Bugün artık bayanlar Moda dzayıncılarının esiri . Çinde bir zamanlar ”MAO LOOK” giyim erkek ve kadın içinde zorunlu idi. Uzakşark ve Hindistan’daki kadınların Sarilere bürünmüş, Arapların çarşaflı, Avrupalıların MİNİ yahut MAXİ kıyafetleri zamana göre değişiyor. Brazilya ’da çıplak yaşayanların bulunduğu bir köye götürmüşlerdi. Kanada’ da eskimo, Denver’ de Kızılderililerin kıyafetlerini görmüş, Toronto’ daki bir meslektaşım o zamanlar Avrupada pek moda olmamış Bluejean kıyafeti çocuklarıma hediye etmişti.

Kürt kadınlarının da giyimlerinde ki hususiyet şöyle idi. Genç kızların saçları açık, nişanlı olanların başları beyaz bir tülbentle kapalı, evli kadınlar ise ilaveten PUŞU taşırlardı. Baş bağlama tarzına göre onların nişanlı mı, evli mi olduğunu tayin etmeniz mümkündü.

Bu Türban ise güya şehirleşmiş, modernleşmiş genç kızların dini inançlarına izafeten başlarını, daha doğrusu saçlarını örtme biçimi olduğu söyleniyor. Bense Türban takanların samimiyetlerine pek inanamıyorum. Bluejeanli , yüzleri makyajlı bayanların Türbanları bana pek inandırıcı gelmiyor.
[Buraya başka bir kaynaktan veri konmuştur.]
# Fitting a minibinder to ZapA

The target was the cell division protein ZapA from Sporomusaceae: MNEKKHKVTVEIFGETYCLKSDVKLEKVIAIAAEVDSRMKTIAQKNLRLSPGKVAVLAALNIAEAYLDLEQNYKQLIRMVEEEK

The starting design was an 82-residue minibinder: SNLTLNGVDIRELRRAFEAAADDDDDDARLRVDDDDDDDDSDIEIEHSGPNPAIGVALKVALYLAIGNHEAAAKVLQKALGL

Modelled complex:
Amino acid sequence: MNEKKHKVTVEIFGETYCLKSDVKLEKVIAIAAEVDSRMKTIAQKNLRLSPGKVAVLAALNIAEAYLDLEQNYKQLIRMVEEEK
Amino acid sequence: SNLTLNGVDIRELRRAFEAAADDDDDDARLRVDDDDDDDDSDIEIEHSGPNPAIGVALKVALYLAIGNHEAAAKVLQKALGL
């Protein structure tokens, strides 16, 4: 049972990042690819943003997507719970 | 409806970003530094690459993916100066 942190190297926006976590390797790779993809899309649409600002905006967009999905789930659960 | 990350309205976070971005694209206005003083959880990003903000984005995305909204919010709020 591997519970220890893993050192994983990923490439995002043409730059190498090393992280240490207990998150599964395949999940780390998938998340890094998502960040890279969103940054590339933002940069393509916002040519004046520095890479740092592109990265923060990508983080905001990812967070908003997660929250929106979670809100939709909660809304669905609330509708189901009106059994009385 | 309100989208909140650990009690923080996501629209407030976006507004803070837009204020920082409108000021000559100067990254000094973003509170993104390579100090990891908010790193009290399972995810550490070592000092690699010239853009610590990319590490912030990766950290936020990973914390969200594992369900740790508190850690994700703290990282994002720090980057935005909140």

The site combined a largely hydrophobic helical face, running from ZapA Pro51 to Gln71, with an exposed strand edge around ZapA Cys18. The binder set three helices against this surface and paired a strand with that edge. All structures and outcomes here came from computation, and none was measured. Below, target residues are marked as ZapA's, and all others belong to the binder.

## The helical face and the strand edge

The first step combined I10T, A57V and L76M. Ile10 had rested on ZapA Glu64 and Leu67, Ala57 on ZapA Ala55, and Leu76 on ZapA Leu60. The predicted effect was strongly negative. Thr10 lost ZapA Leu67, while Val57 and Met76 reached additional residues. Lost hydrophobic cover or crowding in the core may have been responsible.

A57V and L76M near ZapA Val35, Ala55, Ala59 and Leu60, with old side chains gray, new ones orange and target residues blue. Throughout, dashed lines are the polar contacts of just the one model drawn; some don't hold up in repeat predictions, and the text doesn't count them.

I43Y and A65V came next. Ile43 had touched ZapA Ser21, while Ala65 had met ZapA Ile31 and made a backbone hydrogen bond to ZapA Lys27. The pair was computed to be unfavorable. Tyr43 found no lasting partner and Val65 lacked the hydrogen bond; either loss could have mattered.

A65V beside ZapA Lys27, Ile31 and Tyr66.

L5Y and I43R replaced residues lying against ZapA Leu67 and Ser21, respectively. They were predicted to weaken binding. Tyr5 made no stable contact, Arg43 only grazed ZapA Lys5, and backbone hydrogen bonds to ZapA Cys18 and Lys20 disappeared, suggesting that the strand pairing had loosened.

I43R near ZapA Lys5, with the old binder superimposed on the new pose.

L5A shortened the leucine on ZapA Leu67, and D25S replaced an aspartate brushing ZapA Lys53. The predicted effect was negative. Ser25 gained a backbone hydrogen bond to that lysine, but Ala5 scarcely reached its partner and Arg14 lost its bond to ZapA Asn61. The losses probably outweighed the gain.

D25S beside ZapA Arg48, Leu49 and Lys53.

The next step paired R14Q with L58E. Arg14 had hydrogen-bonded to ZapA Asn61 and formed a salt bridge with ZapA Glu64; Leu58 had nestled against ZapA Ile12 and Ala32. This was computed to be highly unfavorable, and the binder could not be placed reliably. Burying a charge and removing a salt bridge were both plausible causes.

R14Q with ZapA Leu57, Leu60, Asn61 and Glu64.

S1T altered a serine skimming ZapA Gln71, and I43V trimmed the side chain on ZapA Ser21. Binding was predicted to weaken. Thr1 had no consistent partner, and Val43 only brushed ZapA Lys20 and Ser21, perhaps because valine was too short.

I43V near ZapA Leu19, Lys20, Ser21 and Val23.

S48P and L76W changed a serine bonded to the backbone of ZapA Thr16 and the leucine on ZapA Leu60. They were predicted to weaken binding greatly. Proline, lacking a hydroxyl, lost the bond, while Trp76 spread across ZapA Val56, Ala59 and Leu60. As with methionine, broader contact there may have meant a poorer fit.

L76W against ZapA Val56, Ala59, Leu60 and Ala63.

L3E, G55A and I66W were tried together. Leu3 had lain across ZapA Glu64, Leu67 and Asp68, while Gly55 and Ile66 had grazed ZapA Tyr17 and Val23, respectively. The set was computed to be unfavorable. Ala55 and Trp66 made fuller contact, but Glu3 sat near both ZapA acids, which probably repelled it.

Asırlardır islami memleketlerde böye bir baş sarması yoktru. Onların inançlarını sorgulamak gerekmez mi?

Osmanlı padişahlarının kavukları, sonraları FES, daha sonra Atatürk’ün Şapka kanunu gösteriyor ki zamana göre bu giyim tarzı devamlı transformasyon gösteriyor. Dünyanın çeşitli memleketlerinde, çeşitli zamanlarda insanlar değişik kiyafetler giyiyorlar. Giyim tarzı ile kendilerine değer biçenlerde var. Almanların bir sözü var. ‘’Kleider machen Leute’’. Hani Nasrettim Hoca’nın ‘’Ye kürküm ye !’’ fıkrası gibi.
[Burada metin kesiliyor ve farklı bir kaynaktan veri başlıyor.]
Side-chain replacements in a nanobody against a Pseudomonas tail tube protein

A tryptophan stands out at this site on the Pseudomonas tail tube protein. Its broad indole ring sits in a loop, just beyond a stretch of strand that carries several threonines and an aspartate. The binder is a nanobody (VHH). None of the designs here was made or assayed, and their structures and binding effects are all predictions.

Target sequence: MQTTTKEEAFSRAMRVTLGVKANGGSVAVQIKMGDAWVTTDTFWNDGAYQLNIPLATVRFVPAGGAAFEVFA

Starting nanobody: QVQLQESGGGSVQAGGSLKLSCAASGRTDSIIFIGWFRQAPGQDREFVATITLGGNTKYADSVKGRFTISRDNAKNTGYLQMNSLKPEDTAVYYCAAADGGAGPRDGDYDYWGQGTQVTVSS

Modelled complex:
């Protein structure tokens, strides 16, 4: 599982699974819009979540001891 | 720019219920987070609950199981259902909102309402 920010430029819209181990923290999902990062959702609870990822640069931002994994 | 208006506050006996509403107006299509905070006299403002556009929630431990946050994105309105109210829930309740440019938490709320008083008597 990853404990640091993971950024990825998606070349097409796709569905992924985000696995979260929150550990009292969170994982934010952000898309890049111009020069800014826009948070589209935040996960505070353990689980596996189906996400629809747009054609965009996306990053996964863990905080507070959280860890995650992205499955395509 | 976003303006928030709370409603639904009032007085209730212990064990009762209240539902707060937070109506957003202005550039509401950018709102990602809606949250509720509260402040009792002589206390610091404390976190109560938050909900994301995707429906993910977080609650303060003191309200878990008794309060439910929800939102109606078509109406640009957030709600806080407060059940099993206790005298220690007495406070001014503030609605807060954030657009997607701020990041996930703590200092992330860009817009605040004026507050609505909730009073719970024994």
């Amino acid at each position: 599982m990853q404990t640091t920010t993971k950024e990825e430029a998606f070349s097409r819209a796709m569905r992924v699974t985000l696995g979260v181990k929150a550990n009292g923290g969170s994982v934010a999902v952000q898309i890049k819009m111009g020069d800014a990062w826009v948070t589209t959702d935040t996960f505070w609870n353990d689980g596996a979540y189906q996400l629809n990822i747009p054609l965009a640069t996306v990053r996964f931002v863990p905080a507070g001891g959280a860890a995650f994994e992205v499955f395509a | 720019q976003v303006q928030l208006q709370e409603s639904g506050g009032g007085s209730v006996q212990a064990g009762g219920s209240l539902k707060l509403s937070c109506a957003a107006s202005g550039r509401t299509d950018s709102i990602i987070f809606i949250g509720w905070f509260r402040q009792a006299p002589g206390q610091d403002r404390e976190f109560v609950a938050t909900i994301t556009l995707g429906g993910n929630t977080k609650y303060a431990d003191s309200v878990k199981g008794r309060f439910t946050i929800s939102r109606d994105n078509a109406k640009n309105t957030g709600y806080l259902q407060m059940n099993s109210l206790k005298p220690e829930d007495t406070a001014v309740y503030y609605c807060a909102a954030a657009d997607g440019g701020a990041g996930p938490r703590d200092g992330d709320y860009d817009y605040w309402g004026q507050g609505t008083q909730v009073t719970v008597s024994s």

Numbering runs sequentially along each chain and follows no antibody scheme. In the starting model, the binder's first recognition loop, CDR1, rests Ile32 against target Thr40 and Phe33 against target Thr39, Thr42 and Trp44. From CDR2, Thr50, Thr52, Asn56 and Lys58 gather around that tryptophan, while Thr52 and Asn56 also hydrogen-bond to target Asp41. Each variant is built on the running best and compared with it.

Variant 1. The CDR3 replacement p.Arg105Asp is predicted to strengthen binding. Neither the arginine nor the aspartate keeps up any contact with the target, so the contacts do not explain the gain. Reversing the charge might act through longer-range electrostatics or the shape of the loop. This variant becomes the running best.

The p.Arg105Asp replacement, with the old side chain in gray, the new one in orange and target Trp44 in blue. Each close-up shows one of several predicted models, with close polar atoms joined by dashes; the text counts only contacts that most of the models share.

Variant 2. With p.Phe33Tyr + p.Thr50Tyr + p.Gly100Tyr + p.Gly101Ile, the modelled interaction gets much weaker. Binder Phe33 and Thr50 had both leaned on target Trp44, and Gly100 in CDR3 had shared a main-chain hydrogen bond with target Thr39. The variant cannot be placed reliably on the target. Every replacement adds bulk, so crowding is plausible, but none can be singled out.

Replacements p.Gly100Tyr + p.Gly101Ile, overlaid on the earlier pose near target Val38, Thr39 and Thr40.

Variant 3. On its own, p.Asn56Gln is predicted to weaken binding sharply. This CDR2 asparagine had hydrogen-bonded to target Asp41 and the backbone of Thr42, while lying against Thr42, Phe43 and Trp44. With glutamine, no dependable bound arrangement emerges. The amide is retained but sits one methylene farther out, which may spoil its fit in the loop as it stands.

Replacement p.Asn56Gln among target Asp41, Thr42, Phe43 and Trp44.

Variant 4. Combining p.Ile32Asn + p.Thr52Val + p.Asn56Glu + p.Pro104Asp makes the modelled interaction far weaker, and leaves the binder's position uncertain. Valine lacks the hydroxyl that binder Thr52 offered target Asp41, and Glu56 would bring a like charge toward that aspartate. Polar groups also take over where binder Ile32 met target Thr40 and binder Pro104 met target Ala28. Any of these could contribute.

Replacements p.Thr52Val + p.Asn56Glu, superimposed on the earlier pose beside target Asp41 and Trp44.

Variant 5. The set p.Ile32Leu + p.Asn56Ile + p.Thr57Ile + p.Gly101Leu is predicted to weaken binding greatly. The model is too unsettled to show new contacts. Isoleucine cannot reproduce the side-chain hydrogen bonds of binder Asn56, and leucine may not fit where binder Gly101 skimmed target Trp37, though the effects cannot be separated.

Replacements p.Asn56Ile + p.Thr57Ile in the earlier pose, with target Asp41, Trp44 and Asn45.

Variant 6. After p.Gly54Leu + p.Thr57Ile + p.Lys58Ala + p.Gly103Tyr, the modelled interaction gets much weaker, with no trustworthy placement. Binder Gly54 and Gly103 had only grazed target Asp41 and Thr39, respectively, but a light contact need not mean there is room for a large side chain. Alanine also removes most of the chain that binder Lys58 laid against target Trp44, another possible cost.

Bugün Türkiye’deki giyim tarzına göre insanların maddi durumlarına, yahutta eğitilme durumlarına göre kategorize etmek mümkün. Köylü kadınlar şalvarlı, el örmesi uzun hırkalı, orta direktekiler ,yani memurlar, emekliler v.s. yerli mamulatı, yahut marka takliti giyimli, üst tabaka ise avrupa marka giyimleri olanlar.

Kongrelerde tanıştığım hakiki ilim adamları ise hımbılca giyimler içindedir. Onlar giyimleri ile değilde şahsiyetleri, ilmi kaliteleri ile insanın değerlendireceğine inanırlar. Bir orkestra idare eden belki frak

I ile sahneye çıkar fakat evinde kord pantalonu ve kazağı ile dolaşır.

Her dekolte giyinen kadının exibinist olduğunu söylemek mümkün değil. Ayrıca giyimine titiz nice devlet adamı vardır. Atatürk’te bunlardan biri idi.

Zabitlerimizin merasimlerde hala kılıç kuşanmalarını, generallerin de beyaz eldiven giymeleri bana acaib geliyor.

Görüyorsunuz ki dünyanın her tarafında , zaman zaman , yerine göre değişik kıyafetler kullanılmaktadır. TÜRBAN’ a bukadar zaman ve enerji harcanmasını , kusura bakılmasın cahilce buluyorum. Kadınlarımızın kıyafetlerine bukadar karışmayalım, onlara da giyim kuşamlarında özgürlüğü çok görmeyelim.